İşçi sınıfının temel haklarının sağlanmasını ve korunmasını sağlamak sendikaların en önemli görevleri olarak bilinmektedir. Pekala işçiler neden sendikaya ihtiyaç duyarlar? İşçiler için hak kazanmanın ve kazanılan hakların korunmasının en iyi yolu, işçilerin kendi aralarında kuracakları birlikteliktir. İşçiler, sömürüldüklerinde doğal olarak birlik olmaya ve dayanışmaya, mücadele etmeye ihtiyaç duyarlar. Bu bir tercih olmanında ötesinde, bir zorunluluk haline gelir. Daha iyi şartlarda yaşamak işçilerin/emekçilerin en temel hakkıdır. Ancak kapitalizmin işçi sınıfına dayattığı sömürü ve kapitalistin maksimum kâr hırsı ve palazlanma hedefi, işçileri daha fazla sömürmesiyle, işçinin ürettiği artı-değere el koymakla mümkün olduğunda, işçi sınıfının bazı halklara sahip olmasını ve iyi maaş almasını her zaman engeller. İşçi sınıfı için az maaş ve az hak, kapitalist için çok kâr ve sermaye birikimi demektir.

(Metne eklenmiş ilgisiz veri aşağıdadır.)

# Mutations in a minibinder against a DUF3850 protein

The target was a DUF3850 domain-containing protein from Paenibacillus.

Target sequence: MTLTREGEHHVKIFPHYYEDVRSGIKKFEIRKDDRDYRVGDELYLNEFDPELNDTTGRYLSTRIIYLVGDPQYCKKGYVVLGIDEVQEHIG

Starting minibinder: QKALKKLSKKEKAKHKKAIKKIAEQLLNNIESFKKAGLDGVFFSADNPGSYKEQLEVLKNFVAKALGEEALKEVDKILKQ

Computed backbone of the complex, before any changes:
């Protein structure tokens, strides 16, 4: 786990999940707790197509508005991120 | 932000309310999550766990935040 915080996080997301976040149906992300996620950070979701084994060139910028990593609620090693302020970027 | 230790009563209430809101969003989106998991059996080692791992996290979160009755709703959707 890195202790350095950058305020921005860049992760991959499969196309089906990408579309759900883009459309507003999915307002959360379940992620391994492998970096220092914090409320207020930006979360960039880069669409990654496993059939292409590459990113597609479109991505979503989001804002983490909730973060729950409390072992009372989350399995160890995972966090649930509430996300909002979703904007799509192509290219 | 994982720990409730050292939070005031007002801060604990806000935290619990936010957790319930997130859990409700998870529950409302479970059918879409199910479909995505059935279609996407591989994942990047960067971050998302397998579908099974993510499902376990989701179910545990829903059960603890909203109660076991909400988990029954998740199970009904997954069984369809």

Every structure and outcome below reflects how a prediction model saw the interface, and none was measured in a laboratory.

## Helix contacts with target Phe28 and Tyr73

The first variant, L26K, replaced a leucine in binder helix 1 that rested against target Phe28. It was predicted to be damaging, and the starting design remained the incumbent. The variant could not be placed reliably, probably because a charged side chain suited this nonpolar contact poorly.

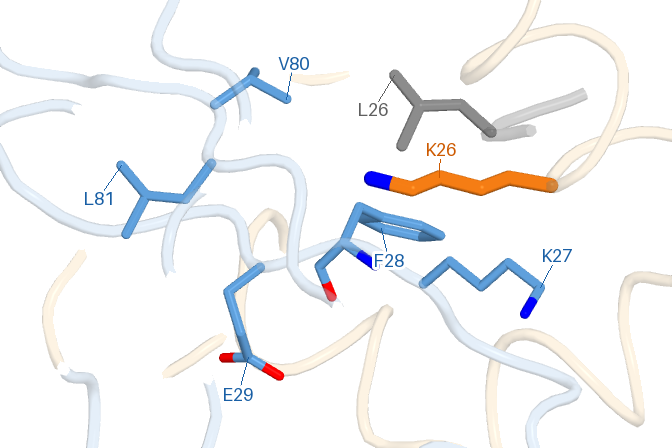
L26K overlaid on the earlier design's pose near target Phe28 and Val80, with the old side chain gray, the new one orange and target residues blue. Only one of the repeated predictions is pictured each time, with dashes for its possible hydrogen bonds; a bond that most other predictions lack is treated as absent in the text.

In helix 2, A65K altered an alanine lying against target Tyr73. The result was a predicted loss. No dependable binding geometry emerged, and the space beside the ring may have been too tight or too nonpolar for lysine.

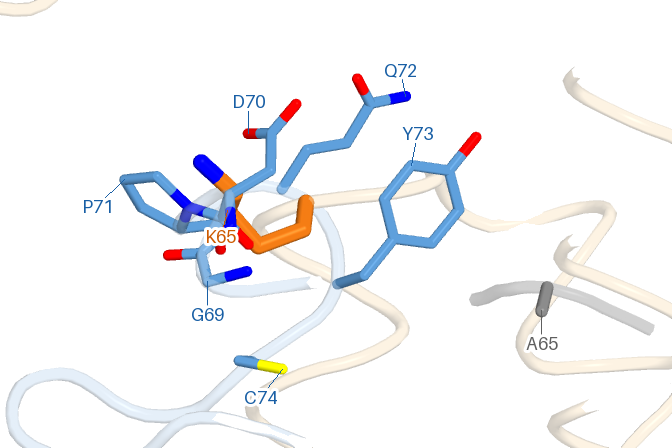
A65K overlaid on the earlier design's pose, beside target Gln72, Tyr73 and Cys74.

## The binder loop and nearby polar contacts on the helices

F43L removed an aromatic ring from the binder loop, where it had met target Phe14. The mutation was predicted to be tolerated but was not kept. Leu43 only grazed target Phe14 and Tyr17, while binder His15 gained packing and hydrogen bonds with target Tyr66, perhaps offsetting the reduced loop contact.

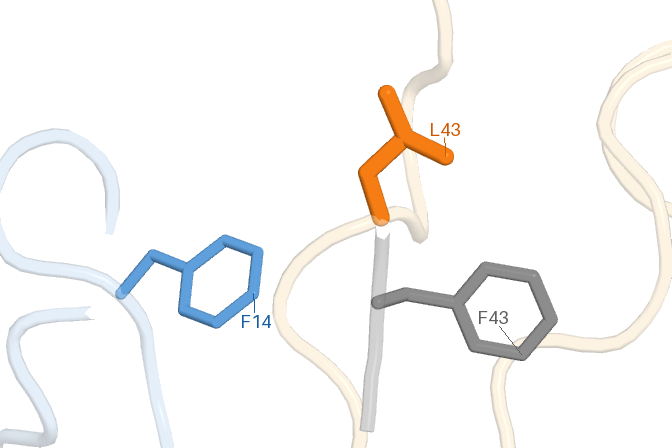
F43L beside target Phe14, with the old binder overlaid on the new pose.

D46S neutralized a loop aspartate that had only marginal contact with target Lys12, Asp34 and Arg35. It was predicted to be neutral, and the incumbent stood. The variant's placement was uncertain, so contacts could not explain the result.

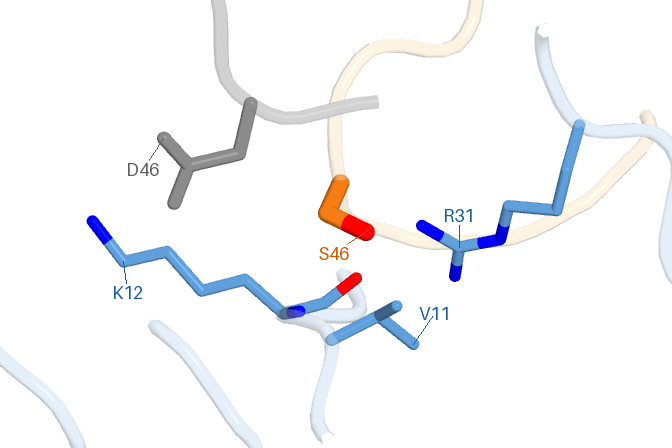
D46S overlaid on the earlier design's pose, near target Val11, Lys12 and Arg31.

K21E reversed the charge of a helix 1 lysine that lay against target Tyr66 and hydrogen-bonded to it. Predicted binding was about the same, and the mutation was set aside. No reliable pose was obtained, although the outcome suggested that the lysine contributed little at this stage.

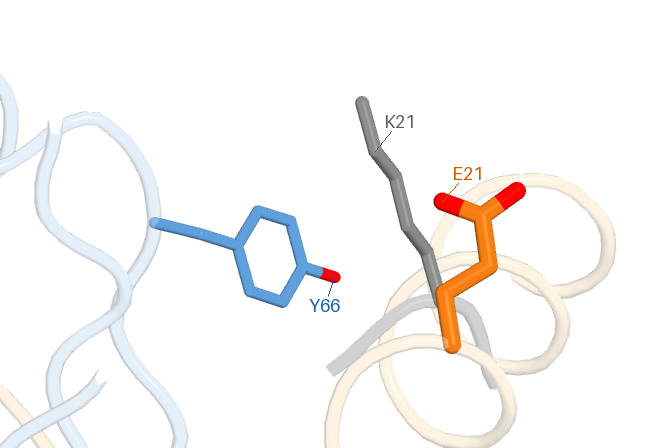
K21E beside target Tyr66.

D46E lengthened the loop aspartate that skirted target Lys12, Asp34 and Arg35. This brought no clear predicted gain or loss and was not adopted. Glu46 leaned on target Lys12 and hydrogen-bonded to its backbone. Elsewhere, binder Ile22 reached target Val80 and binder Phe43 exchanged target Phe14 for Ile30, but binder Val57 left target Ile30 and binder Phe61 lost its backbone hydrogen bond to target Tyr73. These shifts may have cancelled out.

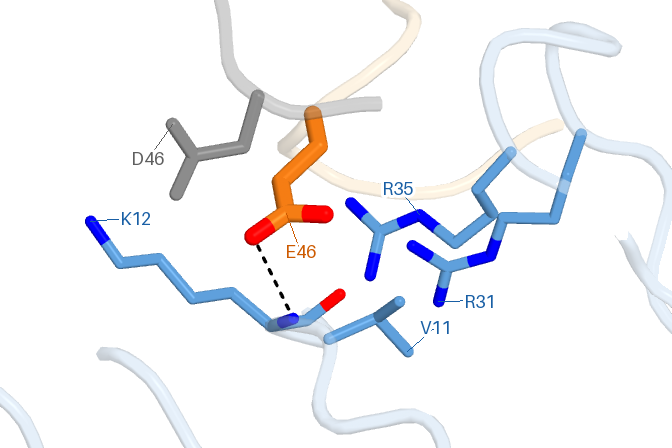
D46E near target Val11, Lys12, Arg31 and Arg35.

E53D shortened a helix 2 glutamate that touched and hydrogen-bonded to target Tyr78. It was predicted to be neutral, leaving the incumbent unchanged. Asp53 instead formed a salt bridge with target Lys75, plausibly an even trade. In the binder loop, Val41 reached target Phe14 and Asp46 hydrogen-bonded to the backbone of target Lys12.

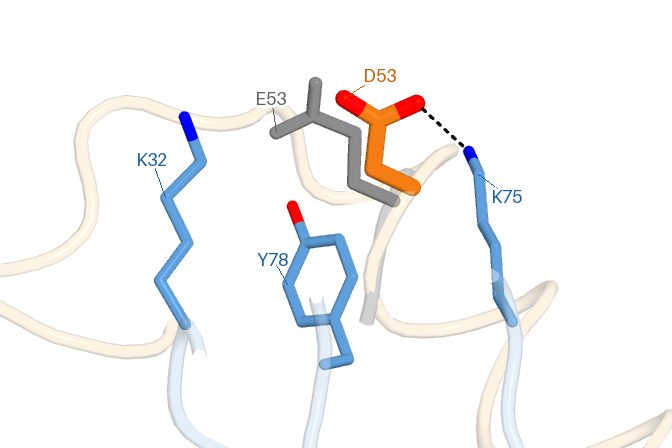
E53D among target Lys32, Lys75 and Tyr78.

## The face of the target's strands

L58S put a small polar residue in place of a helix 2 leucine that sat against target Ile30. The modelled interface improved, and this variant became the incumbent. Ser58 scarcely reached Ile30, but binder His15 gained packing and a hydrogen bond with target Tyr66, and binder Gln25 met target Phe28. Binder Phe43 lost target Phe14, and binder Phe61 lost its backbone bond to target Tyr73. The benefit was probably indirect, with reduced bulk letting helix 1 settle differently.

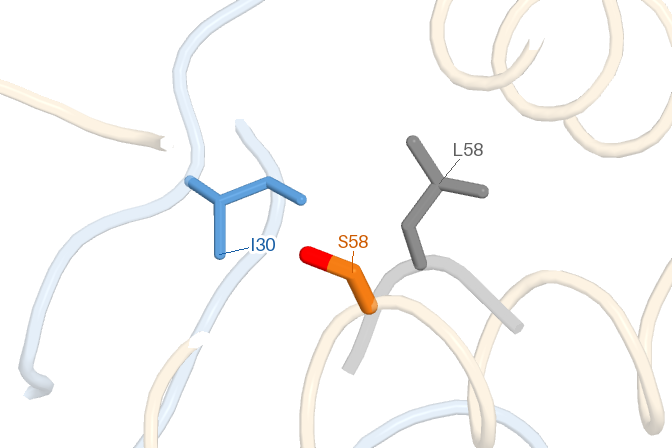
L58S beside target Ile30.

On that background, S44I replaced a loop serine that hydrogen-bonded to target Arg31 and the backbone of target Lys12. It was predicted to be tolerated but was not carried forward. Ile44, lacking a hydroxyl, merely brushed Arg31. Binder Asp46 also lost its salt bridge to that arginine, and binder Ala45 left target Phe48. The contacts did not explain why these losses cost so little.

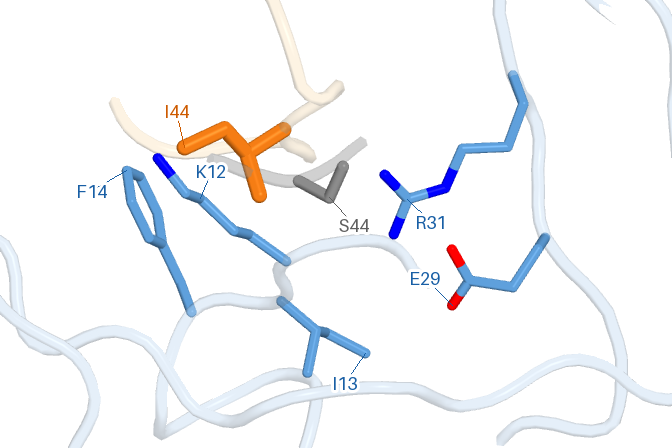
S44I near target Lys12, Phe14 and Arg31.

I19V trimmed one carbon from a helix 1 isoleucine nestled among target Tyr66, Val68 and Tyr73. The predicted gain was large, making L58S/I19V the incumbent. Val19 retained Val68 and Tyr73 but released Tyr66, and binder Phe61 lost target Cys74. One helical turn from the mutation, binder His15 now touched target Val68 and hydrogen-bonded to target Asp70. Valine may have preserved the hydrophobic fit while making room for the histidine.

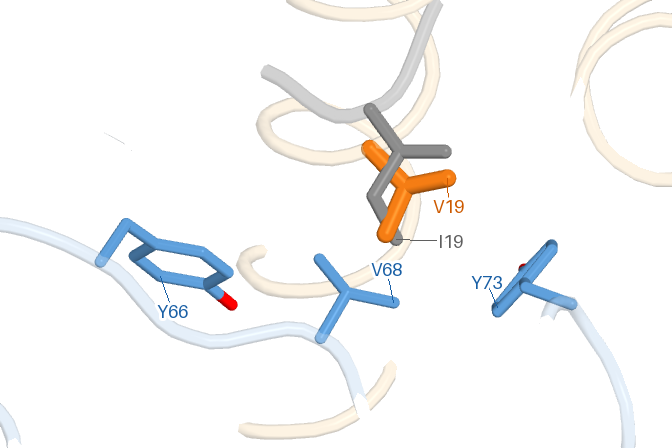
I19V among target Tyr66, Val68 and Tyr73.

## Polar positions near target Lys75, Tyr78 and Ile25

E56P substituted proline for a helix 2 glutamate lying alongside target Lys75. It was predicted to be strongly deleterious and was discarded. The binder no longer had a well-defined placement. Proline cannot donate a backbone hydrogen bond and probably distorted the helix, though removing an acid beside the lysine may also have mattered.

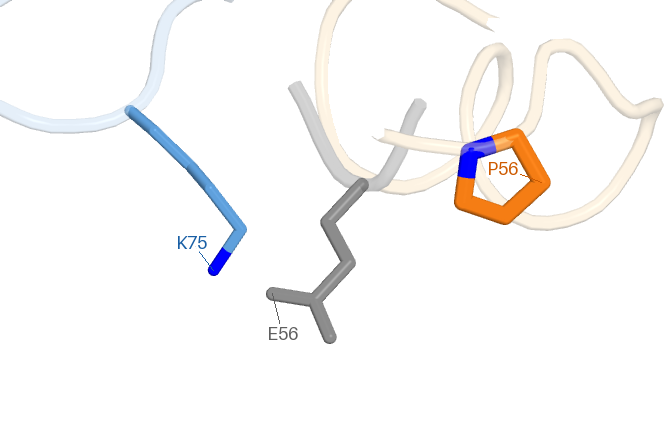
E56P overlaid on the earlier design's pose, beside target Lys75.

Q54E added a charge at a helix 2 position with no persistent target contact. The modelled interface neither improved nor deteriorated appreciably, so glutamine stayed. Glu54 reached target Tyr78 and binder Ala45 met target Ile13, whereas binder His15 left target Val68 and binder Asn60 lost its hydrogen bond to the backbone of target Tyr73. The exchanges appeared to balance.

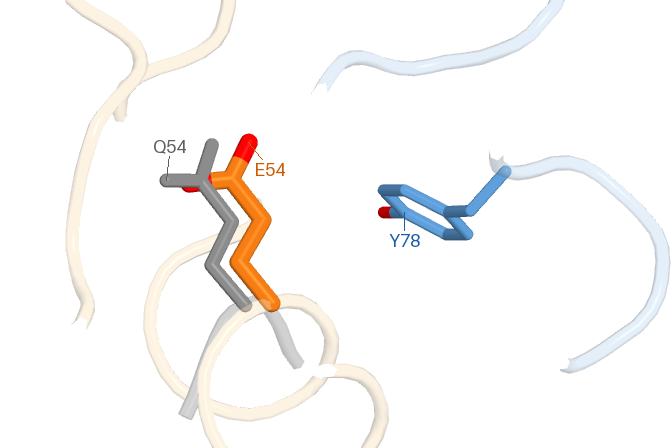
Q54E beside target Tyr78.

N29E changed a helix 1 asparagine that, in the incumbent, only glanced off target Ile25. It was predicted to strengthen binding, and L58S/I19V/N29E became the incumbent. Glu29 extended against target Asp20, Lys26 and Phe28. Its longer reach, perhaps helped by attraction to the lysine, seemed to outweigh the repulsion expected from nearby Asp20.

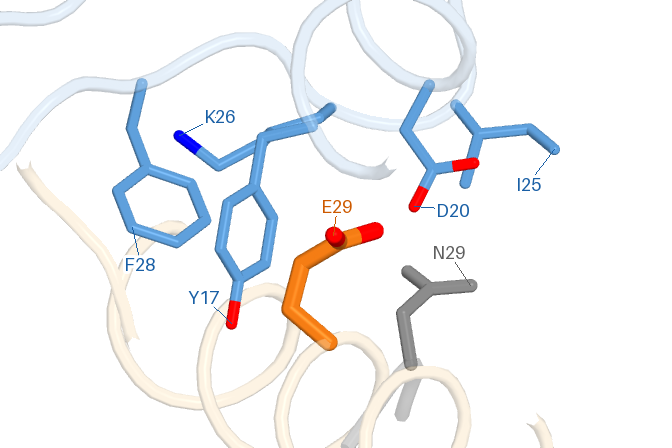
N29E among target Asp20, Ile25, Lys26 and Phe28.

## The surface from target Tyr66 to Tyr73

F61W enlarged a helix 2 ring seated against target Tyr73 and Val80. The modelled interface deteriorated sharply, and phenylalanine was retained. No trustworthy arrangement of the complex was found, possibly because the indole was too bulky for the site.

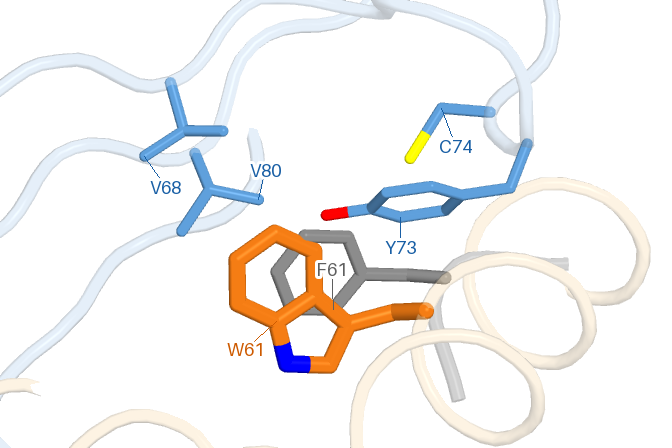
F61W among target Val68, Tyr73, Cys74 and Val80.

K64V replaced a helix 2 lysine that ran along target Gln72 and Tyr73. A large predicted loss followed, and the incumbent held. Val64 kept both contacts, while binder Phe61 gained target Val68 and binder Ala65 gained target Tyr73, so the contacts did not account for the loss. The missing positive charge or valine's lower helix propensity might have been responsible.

Bu durum, işçi ile kapitalist arasında uzlaşmaz bir çelişki yaratır ve bu çelişki, çoğu kez sınıf çatışmasını beraberinde getirmiştir. Sanayinin gelişmesi ve işçi sınıfının nicel oluşumu, bir süre sonra nitel bir gelişme yoluna girmiş, çalışma ve yaşam koşullarının düzeltilmesi ve bazı haklara sahip olma talepleri gündeme gelmiş, grevler, boykotlar, iş bırakma eylemleri gerçekleşmiş, işçi sınıfıyla kapitalist sistemin kolluk kuvvetleri arasında şiddetli çatışmalar olmuş, kan dökülmüş ve bazı haklar kazanılmış. Yüz elli yıl önceki vahşi kapitalizm koşullarında, işçiler günde 15-16 saat, haftanın yedi günü ve hiç bir hakka sahip olmadan çalışıyorlardı. Yani işçiler canlı makine işlevi görüyorlardı. İşte 1 Mayıs, işçi sınıfının, ağır çalışma ve kötü yaşam koşullarının iyileştirilmesi için yapılan bir işi bırakma eylemleri ve mücadele etme ve bugünkü bazı haklara sahip olmayı sağlıyor ama ağır bedeller verme pahasına bu haklar kazanılmıştır.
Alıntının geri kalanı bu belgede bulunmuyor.